Making my future - I have saved your list for when I need to use it.

Winter Branch - good on you! Soundsike an awesome place To be in! I want to tell the world most days too because everyone thinks he is this amazing guy who is such a family guy. If we weren't trying to R I would be telling everybody!

yearsofpain25 posted 6/24/2014 06:18 AM

Love the attitude WB!! Don't forget to don your spikes with those bitch boot. Keep the Louisville in check unless you are using it on something of his, not him.

devasted30 posted 6/24/2014 06:37 AM

I don't know. Hmmm, sounds like the 180 did it's thing. The 180 is about you. Not him. It's about getting yourself together and going forward from there. Sounds like it worked to me. You go girl and don't stop until you are satisfied!!!

painfulpast posted 6/24/2014 17:31 PM

He strings me along with promises to pay this and that, to help liquidate the business, to fix things at the house he said he already did.

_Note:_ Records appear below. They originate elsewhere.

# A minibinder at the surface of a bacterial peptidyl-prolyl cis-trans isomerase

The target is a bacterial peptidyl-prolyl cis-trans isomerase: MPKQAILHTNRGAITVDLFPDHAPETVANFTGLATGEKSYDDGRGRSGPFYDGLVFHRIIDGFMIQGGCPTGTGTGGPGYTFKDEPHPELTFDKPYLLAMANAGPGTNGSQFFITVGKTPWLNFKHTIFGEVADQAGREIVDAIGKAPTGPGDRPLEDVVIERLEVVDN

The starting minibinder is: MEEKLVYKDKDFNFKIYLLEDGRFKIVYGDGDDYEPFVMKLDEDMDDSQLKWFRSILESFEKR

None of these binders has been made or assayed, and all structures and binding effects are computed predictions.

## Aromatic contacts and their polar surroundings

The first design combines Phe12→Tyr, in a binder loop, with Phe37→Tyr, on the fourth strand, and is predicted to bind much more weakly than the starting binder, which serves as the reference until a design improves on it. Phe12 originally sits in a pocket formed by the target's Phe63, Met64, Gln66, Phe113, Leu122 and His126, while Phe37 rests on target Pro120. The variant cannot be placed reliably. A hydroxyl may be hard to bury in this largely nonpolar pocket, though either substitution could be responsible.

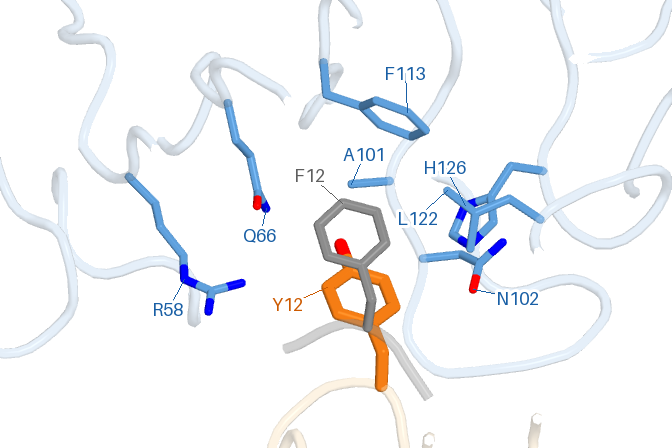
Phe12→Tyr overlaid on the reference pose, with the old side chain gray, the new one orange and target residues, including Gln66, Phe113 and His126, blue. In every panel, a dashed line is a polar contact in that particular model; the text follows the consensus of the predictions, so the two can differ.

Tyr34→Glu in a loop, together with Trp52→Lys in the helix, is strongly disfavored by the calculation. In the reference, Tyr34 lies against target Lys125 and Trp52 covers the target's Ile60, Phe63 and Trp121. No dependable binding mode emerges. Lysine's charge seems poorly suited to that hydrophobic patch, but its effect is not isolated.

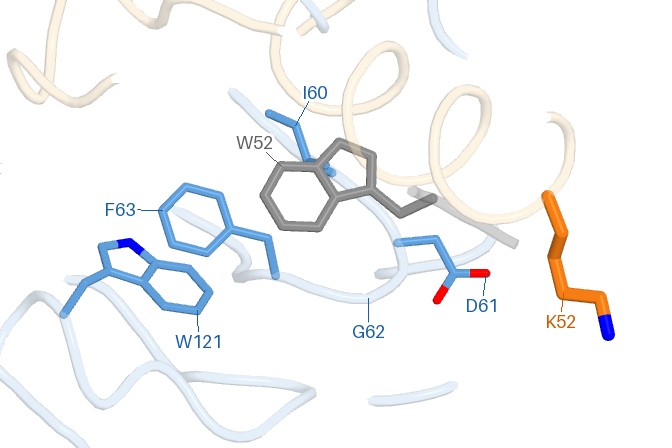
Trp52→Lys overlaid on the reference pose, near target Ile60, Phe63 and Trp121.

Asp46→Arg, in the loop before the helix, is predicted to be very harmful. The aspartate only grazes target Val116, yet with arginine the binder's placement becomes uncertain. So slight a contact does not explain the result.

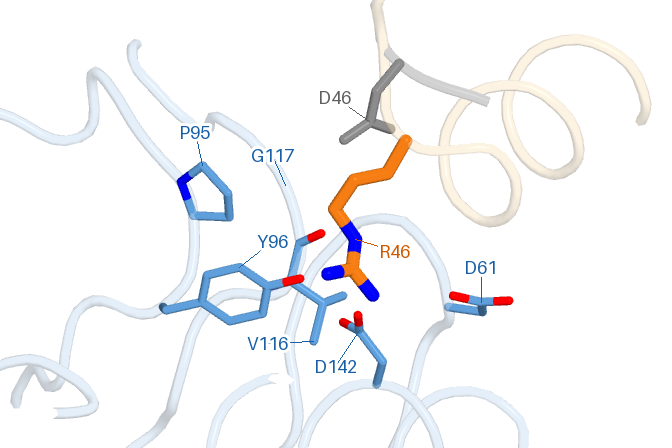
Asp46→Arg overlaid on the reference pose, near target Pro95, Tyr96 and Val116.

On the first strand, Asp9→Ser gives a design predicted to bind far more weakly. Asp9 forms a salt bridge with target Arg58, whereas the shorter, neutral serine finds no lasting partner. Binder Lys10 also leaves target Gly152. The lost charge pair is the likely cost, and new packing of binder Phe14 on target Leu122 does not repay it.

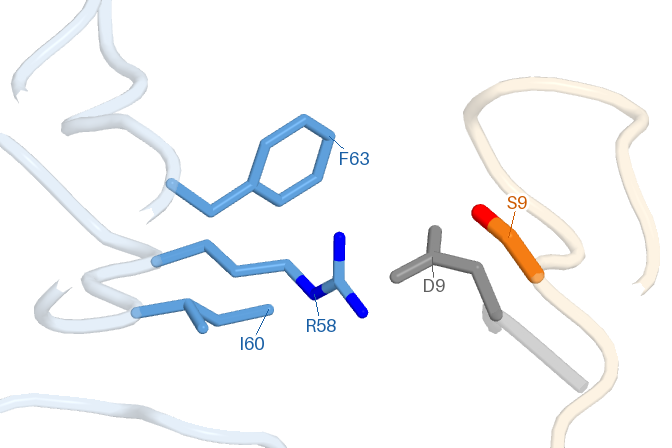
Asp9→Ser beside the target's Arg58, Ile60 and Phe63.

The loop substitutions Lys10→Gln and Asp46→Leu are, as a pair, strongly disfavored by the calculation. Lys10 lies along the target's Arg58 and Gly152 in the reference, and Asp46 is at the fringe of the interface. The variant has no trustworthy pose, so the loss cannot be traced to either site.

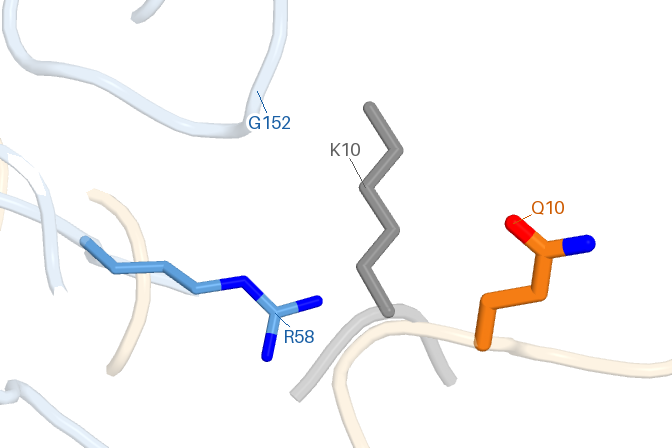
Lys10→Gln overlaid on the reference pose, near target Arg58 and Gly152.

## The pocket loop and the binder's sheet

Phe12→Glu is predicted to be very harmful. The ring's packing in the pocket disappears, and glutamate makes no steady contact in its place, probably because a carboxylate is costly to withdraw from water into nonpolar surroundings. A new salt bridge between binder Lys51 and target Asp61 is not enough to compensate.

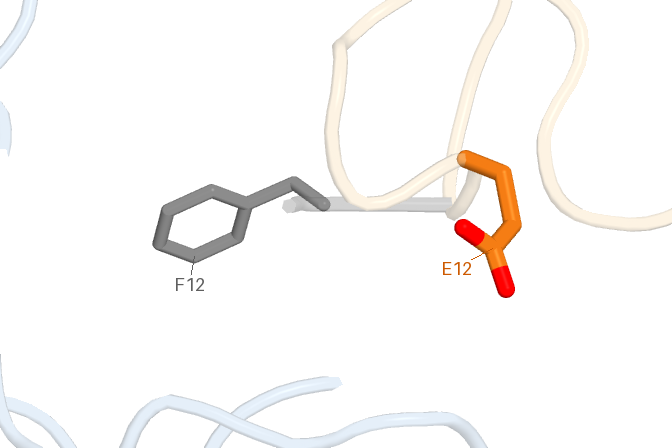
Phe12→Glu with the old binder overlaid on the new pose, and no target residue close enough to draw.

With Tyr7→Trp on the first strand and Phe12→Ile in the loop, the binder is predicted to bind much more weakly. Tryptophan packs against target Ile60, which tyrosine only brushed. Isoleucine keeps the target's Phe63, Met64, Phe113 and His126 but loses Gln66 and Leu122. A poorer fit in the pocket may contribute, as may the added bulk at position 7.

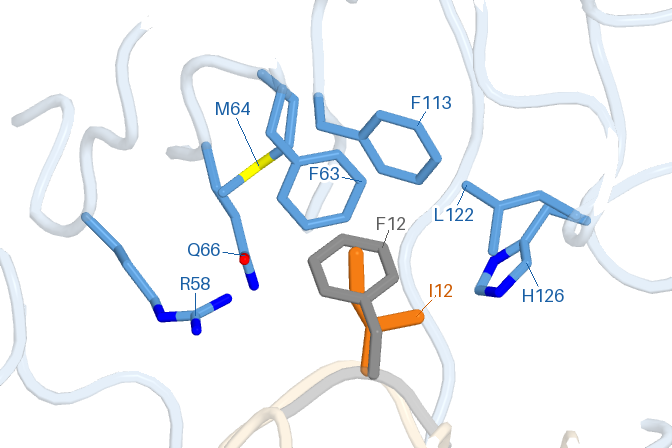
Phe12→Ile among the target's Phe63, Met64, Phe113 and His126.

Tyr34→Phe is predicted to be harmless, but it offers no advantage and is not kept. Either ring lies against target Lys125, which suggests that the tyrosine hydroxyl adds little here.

Are you discussing these things with him? Or is he just saying he'll do them, and you basically ignore him. THAT would be the 180. It's not ignoring the A and acting like everything else is fine. If that's what you're doing, then are you saying he's just acting like life is just dandy despite you not engaging in conversations, not doing things with him, not asking where he's going or what he's doing, not being 'present'? If he's fine with that, DUMP HIS ASS!!!

Remember, the 180 isn't just not discussing the A. It's really living on your own, despite the presence of WS.

And detaching did NOT get you into this - he did! His selfish behaviors did. Take ownership of some of the flaws in the marriage, but never take responsibility for his cheating. There are too many alternatives, and he chose the most destructive one because it's a cheap and easy way to feel better about himself.

Your actions did NOT cause his affair.